**Exercise objective**
Within the data below, state how many lines contain the string "toxin". Provide the number only.

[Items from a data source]

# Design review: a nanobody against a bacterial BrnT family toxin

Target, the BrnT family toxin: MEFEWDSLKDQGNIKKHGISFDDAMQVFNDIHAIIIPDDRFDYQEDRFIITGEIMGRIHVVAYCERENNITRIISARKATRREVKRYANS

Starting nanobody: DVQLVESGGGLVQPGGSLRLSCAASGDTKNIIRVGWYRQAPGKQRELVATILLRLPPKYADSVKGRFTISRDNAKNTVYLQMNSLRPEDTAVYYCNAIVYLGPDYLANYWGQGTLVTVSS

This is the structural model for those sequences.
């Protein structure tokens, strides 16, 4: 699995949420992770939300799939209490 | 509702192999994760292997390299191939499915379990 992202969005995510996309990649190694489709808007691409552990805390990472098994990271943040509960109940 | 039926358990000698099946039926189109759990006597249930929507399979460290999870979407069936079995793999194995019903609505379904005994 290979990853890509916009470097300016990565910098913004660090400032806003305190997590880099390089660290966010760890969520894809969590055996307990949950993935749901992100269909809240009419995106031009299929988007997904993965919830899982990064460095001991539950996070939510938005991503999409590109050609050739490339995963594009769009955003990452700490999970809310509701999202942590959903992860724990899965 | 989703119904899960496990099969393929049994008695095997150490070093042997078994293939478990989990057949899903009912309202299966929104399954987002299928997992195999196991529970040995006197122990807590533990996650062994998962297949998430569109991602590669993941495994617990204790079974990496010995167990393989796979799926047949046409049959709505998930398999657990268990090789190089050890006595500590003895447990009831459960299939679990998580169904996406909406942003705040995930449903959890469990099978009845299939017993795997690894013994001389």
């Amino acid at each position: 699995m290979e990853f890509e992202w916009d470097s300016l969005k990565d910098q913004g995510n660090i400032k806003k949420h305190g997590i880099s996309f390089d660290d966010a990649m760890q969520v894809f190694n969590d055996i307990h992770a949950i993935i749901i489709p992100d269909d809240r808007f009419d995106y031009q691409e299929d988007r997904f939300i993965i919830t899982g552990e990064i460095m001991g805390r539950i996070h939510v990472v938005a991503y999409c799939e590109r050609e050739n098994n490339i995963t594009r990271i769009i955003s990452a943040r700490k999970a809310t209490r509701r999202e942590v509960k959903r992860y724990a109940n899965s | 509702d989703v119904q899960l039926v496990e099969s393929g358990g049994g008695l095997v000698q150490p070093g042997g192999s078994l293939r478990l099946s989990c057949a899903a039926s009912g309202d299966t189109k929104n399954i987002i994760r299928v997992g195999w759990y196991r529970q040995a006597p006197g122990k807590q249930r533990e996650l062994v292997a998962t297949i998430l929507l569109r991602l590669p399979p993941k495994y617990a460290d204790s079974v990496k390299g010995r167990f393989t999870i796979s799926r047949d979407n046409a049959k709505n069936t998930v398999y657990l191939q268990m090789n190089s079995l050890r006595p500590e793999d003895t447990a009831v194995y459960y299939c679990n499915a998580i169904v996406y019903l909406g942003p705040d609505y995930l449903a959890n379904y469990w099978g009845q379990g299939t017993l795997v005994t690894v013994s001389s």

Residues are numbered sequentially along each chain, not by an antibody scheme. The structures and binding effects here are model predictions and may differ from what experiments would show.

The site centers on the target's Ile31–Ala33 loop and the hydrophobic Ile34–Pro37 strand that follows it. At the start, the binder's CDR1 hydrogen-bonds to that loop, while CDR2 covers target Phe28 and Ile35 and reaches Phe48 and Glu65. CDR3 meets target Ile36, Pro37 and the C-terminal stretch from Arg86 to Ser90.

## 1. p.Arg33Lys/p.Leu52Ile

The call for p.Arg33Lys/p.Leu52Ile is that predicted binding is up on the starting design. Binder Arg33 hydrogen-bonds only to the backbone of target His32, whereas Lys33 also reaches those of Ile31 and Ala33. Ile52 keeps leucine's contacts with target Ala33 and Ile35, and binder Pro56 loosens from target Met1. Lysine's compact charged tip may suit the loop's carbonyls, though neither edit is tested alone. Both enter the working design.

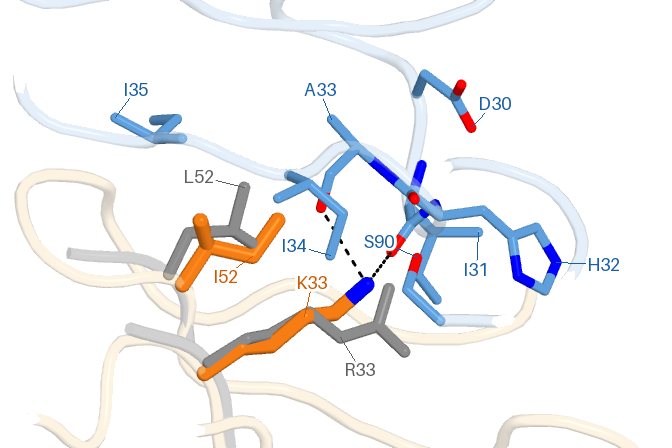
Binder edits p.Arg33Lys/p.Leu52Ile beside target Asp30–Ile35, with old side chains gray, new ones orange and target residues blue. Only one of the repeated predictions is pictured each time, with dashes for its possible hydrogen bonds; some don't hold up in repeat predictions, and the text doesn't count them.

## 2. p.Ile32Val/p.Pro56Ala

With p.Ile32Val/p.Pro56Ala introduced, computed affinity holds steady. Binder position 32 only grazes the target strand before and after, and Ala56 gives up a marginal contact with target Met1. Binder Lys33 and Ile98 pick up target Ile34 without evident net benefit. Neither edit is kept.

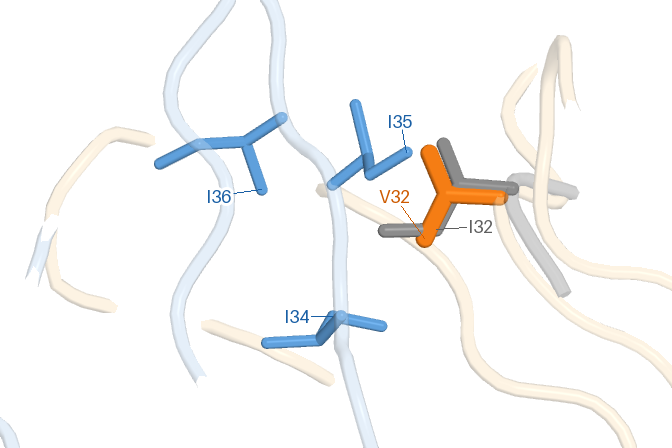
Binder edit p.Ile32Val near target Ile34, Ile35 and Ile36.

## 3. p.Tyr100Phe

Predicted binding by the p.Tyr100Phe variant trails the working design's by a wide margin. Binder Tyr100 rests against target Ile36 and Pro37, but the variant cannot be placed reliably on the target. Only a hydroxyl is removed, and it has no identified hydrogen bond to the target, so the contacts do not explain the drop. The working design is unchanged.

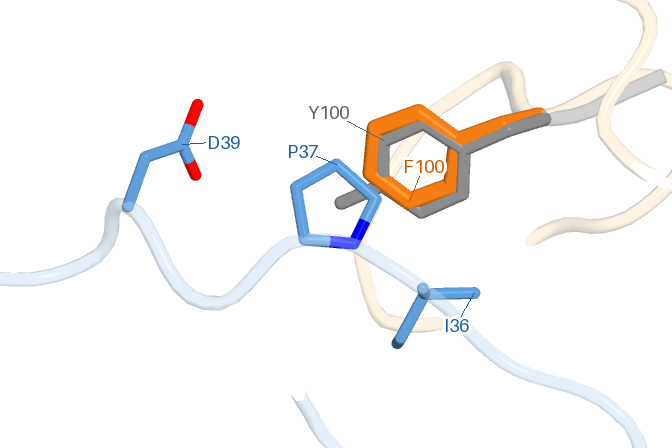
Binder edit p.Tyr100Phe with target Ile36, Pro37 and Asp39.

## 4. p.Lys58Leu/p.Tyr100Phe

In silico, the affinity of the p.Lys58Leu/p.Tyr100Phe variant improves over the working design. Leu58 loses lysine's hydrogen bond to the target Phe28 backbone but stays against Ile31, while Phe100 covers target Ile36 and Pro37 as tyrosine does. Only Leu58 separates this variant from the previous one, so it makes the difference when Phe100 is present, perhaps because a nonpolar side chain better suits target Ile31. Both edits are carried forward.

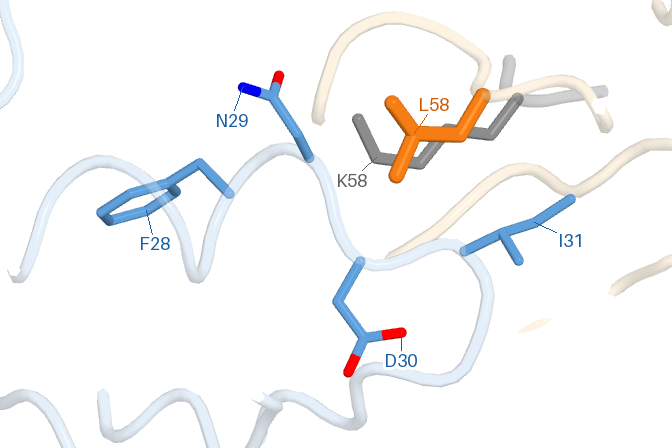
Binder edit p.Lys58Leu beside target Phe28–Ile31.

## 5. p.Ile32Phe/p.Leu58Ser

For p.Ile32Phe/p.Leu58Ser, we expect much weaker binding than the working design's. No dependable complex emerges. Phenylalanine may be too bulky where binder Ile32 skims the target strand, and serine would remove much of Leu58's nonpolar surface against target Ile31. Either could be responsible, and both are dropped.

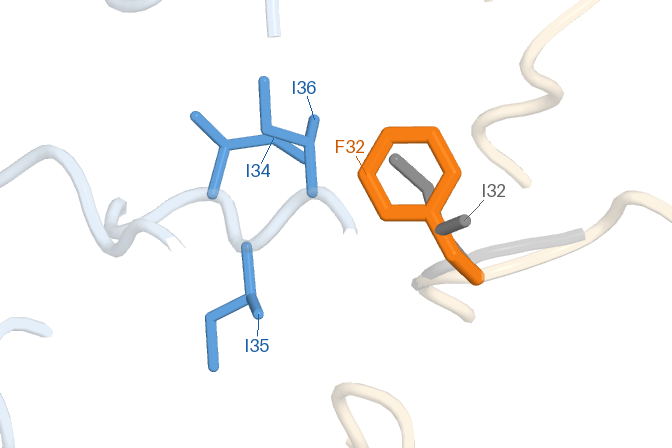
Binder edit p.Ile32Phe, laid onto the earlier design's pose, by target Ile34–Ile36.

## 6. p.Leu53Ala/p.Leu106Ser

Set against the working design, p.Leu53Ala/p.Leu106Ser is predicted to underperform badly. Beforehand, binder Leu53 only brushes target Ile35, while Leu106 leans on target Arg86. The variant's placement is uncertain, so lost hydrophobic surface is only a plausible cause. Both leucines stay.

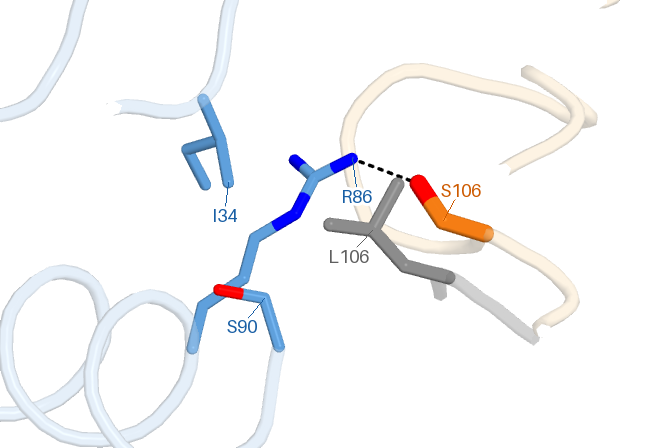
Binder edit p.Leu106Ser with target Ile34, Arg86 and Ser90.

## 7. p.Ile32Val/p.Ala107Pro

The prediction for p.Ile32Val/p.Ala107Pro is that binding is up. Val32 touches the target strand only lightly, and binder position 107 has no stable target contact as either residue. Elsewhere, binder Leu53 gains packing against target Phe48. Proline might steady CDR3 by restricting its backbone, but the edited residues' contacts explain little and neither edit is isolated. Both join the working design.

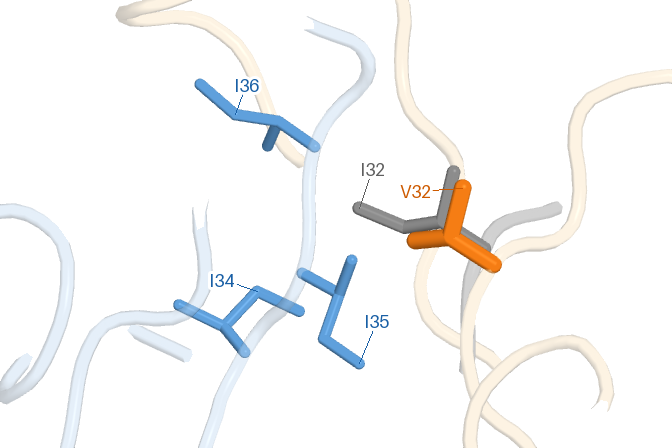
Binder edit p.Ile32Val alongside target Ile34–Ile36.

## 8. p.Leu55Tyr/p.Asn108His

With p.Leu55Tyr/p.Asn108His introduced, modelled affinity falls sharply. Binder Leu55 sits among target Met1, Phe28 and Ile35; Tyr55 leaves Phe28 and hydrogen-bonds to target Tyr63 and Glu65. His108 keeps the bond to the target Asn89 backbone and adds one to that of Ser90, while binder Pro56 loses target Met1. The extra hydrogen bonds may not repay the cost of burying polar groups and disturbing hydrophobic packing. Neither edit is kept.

**Output of the exercise**
2